### [PROBLEM TO WORK ON]
Nothing but the lines holding the string "against" should appear in the answer. Copy them from the entries.

(Saved entries)
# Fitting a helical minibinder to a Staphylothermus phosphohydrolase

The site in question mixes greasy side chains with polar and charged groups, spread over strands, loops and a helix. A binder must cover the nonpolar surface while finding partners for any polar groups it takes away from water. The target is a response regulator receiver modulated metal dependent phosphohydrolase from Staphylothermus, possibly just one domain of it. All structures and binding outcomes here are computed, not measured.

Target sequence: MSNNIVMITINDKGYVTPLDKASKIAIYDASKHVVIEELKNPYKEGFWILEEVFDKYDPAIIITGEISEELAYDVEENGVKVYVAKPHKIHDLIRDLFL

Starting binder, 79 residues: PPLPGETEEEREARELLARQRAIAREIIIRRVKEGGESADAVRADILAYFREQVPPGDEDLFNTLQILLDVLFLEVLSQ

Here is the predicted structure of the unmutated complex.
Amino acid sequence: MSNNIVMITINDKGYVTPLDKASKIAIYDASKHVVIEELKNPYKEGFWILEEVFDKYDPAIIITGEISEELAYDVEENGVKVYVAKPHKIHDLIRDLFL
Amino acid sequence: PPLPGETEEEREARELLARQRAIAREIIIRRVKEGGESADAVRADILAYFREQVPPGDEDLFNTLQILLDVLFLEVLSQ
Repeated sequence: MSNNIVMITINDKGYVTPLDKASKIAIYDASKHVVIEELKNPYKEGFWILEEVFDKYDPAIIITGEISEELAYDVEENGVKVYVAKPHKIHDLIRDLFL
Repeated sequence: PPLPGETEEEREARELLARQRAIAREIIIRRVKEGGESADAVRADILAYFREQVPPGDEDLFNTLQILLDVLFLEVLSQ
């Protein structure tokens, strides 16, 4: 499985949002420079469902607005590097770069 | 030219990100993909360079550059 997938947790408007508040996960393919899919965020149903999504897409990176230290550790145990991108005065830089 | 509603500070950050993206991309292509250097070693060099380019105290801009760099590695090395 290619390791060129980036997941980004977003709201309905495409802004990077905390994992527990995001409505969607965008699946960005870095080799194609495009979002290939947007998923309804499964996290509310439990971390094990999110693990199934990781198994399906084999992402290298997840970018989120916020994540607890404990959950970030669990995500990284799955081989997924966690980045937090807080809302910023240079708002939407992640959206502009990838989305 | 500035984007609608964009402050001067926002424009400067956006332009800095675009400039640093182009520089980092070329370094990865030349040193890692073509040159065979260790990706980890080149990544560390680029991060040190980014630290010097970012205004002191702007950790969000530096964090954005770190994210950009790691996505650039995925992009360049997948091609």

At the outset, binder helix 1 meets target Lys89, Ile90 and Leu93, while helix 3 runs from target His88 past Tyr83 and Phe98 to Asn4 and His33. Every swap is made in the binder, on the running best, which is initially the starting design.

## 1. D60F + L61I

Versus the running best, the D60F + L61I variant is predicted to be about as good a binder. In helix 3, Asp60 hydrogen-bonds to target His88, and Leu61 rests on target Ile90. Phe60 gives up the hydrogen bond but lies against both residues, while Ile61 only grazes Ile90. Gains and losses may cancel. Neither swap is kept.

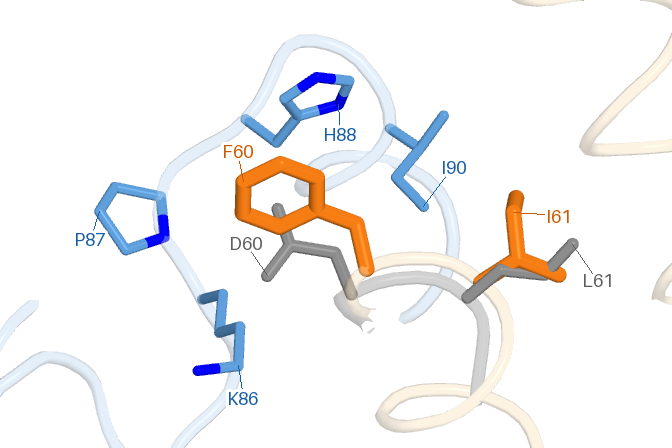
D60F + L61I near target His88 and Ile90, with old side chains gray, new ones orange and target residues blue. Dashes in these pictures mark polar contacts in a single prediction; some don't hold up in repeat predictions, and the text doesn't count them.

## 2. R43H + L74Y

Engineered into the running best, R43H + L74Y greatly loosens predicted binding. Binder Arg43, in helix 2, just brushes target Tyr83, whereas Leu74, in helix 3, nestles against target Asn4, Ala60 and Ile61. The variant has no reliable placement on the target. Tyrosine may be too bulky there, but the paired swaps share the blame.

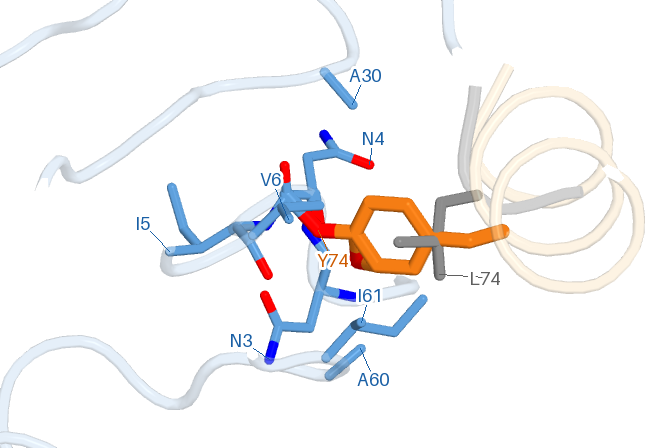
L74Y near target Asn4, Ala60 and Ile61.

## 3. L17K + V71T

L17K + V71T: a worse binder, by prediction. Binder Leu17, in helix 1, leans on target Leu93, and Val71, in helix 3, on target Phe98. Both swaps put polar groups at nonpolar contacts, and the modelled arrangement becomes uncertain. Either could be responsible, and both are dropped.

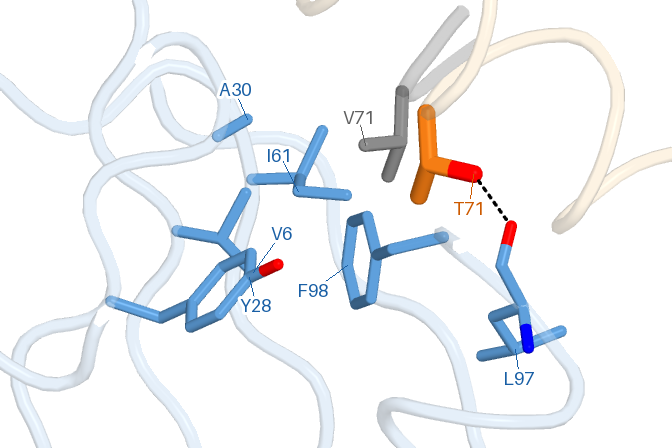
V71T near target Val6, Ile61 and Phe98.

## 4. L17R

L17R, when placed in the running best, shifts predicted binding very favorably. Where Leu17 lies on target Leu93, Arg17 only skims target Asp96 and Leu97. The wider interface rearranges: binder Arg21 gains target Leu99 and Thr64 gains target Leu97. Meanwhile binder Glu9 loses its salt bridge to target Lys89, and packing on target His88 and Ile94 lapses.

### [RESULT OF THE TASK]
Versus the running best, the D60F + L61I variant is predicted to be about as good a binder. In helix 3, Asp60 hydrogen-bonds to target His88, and Leu61 rests on target Ile90. Phe60 gives up the hydrogen bond but lies against both residues, while Ile61 only grazes Ile90. Gains and losses may cancel. Neither swap is kept.
Engineered into the running best, R43H + L74Y greatly loosens predicted binding. Binder Arg43, in helix 2, just brushes target Tyr83, whereas Leu74, in helix 3, nestles against target Asn4, Ala60 and Ile61. The variant has no reliable placement on the target. Tyrosine may be too bulky there, but the paired swaps share the blame.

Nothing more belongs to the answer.